Everything from the line containing "What happens when" through the line containing "Prediction: binding is reduced, so" in the listing below should be copied exactly, and nothing more.
-- DATA PROVIDED follows --
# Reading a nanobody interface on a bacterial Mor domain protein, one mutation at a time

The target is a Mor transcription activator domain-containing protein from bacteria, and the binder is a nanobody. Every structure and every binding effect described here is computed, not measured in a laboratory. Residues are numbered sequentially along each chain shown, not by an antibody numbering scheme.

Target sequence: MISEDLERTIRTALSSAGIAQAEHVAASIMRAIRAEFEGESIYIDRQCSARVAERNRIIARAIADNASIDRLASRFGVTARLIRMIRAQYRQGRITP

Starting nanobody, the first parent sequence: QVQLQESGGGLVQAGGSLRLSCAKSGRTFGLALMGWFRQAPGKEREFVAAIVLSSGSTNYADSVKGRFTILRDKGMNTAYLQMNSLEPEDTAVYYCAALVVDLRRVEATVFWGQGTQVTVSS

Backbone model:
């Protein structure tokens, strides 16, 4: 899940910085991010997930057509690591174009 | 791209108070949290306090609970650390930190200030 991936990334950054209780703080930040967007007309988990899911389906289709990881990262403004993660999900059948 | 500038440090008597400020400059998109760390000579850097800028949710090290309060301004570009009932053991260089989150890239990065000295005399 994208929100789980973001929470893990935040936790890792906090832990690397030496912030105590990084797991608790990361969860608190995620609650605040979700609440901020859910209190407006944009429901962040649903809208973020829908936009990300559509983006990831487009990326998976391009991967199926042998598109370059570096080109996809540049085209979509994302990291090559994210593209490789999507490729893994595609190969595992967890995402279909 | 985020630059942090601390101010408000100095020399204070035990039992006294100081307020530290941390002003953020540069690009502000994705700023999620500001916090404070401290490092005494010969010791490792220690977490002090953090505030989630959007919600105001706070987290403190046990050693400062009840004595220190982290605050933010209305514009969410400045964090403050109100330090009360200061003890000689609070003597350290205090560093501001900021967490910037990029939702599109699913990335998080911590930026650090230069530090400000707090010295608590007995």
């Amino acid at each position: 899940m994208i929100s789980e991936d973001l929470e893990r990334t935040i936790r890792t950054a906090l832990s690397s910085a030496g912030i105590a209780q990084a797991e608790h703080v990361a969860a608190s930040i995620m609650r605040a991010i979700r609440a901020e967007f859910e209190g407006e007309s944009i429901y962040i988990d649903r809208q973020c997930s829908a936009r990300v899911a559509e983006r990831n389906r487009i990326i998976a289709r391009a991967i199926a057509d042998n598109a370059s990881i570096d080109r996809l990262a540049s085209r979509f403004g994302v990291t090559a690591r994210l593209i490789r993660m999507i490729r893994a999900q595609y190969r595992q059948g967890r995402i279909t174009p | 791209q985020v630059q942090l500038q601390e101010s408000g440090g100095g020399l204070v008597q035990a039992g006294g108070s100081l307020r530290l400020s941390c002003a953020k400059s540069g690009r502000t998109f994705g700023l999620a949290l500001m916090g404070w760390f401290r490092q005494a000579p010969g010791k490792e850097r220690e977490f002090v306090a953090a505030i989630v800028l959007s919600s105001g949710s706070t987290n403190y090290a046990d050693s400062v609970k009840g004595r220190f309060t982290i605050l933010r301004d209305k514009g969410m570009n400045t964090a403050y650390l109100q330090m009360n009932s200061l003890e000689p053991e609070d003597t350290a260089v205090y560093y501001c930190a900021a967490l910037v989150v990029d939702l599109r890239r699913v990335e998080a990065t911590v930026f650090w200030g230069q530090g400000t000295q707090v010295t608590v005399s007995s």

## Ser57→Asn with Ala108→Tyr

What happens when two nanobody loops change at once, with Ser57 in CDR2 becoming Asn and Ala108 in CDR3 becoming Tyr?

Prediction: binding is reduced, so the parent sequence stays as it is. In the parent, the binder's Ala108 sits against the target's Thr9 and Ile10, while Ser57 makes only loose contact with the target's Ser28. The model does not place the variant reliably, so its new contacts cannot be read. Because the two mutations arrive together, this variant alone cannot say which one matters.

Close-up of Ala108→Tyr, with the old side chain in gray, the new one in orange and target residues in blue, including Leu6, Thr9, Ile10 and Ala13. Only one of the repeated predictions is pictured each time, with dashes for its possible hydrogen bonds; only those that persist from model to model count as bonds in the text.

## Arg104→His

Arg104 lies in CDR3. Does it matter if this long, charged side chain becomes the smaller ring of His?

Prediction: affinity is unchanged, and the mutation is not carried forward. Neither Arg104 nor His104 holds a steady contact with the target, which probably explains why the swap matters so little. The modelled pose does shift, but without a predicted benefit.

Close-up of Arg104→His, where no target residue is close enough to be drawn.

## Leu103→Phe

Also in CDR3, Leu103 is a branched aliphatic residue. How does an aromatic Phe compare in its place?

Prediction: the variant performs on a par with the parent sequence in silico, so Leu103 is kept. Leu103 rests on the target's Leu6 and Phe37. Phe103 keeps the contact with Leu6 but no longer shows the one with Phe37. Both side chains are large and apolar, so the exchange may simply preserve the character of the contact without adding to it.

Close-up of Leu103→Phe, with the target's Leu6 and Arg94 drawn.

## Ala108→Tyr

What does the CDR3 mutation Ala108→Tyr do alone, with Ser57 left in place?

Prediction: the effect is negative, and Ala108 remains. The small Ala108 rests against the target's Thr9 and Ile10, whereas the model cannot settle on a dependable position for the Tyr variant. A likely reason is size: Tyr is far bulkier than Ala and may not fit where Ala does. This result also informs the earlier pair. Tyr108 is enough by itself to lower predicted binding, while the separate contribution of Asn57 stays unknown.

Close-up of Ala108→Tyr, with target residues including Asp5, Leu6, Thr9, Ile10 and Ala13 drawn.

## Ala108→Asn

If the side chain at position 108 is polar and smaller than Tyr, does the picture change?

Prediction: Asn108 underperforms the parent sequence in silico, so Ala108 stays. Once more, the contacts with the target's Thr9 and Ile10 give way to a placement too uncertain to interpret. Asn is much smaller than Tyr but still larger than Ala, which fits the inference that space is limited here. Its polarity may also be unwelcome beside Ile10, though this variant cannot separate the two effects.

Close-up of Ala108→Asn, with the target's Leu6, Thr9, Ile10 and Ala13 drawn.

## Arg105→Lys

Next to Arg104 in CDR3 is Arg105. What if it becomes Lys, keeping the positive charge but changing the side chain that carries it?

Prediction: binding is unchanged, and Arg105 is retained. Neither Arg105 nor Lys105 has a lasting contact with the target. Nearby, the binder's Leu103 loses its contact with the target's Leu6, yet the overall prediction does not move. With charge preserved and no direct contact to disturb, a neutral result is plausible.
-- DATA PROVIDED concluded --
▶ [WRITTEN REPLY]:
What happens when two nanobody loops change at once, with Ser57 in CDR2 becoming Asn and Ala108 in CDR3 becoming Tyr?

Prediction: binding is reduced, so the parent sequence stays as it is. In the parent, the binder's Ala108 sits against the target's Thr9 and Ile10, while Ser57 makes only loose contact with the target's Ser28. The model does not place the variant reliably, so its new contacts cannot be read. Because the two mutations arrive together, this variant alone cannot say which one matters.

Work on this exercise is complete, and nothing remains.